Aksi Wilfried Zaha dalam Memerangi Rasisme yang Tak Kunjung Usai

Zaha pernah menjadi korban rasisme

Diskriminasi dalam bentuk rasisme bukanlah hal yang baru. Tindakan ini terus berkembang dan bisa menyasar siapa pun. Dilansir Merriam-Webster, rasisme berarti suatu doktrin yang berasumsi bahwa perbedaan biologis yang melekat pada ras manusia sangat menentukan serta menganggap suatu ras tertentu lebih superior dan memiliki hak untuk mengatur ras yang lain.

Sejauh ini tindakan rasisme acap kali menyasar kaum berkulit hitam sebagai korbannya. Hal tersebut tak luput dari perhatian Wilfried Zaha. Pemain andalan Crystal Palace ini sadar betul bahwa rasisme bakal terus ada.

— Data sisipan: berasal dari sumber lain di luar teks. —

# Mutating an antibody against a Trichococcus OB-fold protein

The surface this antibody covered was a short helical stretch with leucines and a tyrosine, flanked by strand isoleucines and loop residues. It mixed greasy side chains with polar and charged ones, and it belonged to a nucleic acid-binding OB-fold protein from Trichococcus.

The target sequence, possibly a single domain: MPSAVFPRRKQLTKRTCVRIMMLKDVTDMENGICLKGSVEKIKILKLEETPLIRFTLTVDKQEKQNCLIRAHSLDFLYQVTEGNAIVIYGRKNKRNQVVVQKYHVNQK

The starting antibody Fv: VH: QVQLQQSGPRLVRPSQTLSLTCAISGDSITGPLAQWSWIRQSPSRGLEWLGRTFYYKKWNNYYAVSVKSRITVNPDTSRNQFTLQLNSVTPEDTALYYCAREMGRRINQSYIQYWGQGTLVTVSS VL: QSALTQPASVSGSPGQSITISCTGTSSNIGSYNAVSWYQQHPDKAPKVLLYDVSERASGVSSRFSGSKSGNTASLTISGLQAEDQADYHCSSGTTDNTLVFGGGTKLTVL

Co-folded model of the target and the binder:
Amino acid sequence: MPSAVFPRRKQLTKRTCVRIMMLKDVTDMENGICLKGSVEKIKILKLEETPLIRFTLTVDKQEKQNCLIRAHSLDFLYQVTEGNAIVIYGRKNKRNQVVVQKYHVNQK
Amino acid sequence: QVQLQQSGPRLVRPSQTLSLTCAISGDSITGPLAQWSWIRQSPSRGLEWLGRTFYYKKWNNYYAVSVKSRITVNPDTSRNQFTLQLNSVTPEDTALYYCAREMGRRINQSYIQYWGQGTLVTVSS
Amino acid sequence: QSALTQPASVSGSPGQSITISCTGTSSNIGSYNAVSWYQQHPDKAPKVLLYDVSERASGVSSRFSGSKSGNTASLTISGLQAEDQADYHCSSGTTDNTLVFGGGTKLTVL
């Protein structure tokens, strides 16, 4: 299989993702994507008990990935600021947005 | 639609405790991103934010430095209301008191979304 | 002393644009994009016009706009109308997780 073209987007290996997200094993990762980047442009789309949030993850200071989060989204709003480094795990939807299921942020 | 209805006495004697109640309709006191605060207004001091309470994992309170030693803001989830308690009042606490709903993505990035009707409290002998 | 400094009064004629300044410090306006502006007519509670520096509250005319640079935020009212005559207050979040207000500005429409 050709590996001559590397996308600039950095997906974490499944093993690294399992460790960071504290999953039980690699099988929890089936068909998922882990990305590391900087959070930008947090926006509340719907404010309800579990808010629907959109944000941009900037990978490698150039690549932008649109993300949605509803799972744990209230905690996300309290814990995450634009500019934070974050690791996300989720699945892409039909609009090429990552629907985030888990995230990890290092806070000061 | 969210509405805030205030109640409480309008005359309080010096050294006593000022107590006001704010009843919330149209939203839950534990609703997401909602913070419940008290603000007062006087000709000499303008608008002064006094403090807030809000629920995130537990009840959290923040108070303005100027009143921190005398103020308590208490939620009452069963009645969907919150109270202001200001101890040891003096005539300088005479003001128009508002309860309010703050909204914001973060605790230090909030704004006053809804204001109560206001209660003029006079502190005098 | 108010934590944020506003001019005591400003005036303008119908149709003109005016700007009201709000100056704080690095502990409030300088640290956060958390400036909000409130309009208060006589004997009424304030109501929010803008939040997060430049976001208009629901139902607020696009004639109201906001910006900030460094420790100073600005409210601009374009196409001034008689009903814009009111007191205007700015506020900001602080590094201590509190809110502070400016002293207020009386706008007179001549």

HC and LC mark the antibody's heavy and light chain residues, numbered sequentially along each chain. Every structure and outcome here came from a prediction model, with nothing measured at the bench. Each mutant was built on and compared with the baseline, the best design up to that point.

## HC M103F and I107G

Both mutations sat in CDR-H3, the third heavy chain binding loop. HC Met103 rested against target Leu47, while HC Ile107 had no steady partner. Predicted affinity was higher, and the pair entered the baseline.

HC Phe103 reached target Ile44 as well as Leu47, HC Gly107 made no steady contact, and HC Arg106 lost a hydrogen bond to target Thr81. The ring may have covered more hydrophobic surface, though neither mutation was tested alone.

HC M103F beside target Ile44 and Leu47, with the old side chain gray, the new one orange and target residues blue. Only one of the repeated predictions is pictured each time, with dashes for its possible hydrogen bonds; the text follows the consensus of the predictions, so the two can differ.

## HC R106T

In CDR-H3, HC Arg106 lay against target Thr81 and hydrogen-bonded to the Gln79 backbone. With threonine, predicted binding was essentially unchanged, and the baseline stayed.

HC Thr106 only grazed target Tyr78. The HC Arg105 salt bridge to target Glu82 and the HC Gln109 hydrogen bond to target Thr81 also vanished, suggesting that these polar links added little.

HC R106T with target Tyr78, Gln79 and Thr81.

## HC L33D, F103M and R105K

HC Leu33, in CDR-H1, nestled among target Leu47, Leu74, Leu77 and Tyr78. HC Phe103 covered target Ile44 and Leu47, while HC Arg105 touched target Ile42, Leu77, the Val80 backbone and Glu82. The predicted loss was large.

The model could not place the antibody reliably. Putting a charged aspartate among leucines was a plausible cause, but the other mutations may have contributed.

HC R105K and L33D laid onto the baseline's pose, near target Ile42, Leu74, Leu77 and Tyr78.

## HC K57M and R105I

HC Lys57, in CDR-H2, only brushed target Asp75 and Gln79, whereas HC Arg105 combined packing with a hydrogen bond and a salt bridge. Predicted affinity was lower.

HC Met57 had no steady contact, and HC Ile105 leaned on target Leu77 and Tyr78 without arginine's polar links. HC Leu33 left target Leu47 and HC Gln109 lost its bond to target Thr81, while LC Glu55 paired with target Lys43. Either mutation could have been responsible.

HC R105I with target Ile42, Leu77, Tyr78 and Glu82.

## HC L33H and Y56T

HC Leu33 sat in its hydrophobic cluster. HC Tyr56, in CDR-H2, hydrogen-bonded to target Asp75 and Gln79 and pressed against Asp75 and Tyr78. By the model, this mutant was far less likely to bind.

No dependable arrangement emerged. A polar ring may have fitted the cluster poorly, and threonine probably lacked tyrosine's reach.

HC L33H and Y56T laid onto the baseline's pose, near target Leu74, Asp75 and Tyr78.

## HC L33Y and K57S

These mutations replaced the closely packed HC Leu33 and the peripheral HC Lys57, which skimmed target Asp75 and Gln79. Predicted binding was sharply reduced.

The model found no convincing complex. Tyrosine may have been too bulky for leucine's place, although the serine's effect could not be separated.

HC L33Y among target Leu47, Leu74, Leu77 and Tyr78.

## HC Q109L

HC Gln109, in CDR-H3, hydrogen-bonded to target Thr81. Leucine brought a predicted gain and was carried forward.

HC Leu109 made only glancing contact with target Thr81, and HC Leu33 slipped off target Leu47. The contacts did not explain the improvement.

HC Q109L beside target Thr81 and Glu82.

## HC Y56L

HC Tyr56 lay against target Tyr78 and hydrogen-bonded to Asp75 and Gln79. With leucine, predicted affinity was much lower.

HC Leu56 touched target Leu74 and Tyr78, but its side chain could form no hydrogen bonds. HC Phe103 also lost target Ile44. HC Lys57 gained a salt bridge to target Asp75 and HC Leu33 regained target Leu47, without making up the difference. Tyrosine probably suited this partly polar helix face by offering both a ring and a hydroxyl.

Apalagi, Zaha juga punya pengalaman pahit karena juga menjadi sasaran rasisme dari beberapa pihak.

1. Pemain pertama yang menolak untuk berlutut dalam kampanye Black Lives Matter

Aksi Wilfried Zaha dalam Memerangi Rasisme yang Tak Kunjung UsaiWilfried Zaha menolak untuk berlutut sebagai bentuk kampanye Black Lives Matter. (twitter.com/goal)

Mulai pertengahan musim 2019/2020, Premier League berinisiasi untuk mengadakan kampanye Black Lives Matter. Aksi ini didasari atas realitas bahwa kasus rasisme masih banyak terjadi di seluruh belahan dunia. 

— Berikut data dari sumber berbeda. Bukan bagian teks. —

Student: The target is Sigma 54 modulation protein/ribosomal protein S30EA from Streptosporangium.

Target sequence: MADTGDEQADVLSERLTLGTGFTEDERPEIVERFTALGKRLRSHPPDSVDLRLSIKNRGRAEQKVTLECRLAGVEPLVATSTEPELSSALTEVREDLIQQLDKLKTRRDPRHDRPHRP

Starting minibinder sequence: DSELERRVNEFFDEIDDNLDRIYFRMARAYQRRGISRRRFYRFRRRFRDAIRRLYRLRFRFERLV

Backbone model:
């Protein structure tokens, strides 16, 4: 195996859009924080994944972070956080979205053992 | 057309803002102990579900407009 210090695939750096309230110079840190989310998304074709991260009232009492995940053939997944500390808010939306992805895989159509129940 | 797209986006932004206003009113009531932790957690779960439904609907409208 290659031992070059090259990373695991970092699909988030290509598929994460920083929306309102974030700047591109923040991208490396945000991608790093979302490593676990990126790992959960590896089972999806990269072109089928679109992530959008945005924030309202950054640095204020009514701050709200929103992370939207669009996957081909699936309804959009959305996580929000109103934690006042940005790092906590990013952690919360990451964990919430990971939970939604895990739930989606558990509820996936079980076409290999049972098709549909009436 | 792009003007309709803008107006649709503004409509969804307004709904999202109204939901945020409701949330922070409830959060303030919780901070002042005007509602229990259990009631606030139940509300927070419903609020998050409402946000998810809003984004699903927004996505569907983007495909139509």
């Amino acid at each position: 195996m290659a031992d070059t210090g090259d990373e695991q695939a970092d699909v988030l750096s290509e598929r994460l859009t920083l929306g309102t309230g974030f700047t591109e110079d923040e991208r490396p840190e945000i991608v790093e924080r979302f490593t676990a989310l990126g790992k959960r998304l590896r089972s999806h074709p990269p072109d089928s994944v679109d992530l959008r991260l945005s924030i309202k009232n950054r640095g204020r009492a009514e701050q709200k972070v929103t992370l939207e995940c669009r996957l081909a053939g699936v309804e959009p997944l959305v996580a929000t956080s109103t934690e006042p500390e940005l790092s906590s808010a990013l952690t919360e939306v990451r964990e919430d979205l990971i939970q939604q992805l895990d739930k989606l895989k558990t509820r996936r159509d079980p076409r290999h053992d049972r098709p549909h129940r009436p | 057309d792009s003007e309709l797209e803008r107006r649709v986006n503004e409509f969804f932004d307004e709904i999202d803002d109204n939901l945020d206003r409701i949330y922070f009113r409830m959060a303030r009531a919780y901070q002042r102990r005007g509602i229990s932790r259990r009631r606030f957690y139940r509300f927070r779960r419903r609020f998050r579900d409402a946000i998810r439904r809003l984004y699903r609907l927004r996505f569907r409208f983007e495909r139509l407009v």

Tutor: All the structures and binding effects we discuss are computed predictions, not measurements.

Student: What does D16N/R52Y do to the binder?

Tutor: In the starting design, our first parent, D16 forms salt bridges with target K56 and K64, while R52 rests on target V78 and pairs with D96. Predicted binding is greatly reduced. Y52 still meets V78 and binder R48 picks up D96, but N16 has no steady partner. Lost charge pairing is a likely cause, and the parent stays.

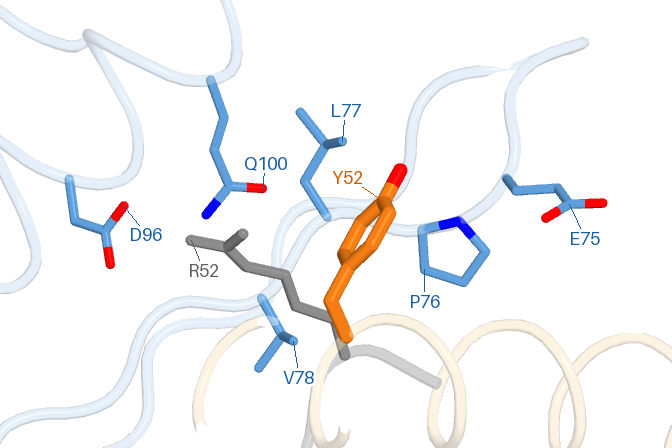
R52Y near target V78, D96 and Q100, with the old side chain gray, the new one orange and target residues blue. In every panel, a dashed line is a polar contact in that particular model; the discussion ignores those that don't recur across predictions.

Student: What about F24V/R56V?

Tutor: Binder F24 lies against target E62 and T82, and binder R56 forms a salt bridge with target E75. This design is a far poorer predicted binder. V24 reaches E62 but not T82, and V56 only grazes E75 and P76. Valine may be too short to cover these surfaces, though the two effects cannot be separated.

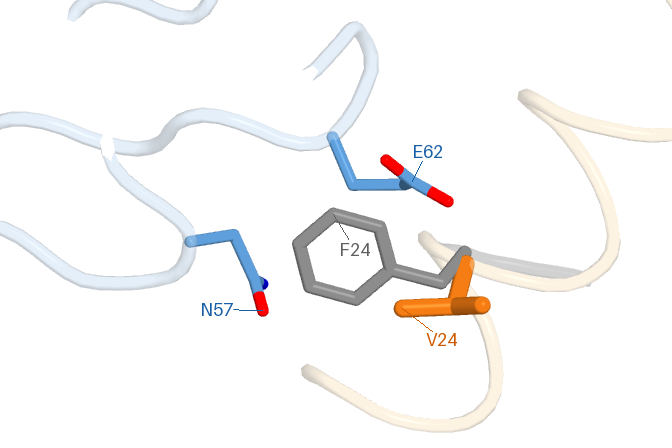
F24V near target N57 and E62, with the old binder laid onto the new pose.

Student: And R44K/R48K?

Terlebih, dunia sempat dihebohkan dengan kasus kematian George Floyd, pria berkulit hitam, oleh oknum polisi di Amerika Serikat pada Juni 2020. Hal tersebut seolah membuka lembaran kelam bahwa rasisme masih dipandang sepele oleh beberapa pihak.

Kampanye Black Lives Matter dikumandangkan, termasuk di Premier League. Sebelum pertandingan berlangsung, tiap pemain serta ofisial yang terlibat berlutut sebagai bentuk dukungan dalam melawan diskriminasi rasial.

Aksi ini sejatinya rutin dilakukan. Akan tetapi, situasi berbeda terjadi saat Matchday ke-28 Premier League yang mempertemukan West Bromwich Albion kontra Crystal Palace (13/3/2021). Bagaimana tidak, Zaha justru tak ikut berlutut dan memilih untuk tetap berdiri.

Ia beranggapan bahwa aksi berlutut itu layaknya sebuah seremonial belaka. Pasalnya, kasus rasisme masih sering terjadi, khususnya kepada mereka yang berkulit hitam.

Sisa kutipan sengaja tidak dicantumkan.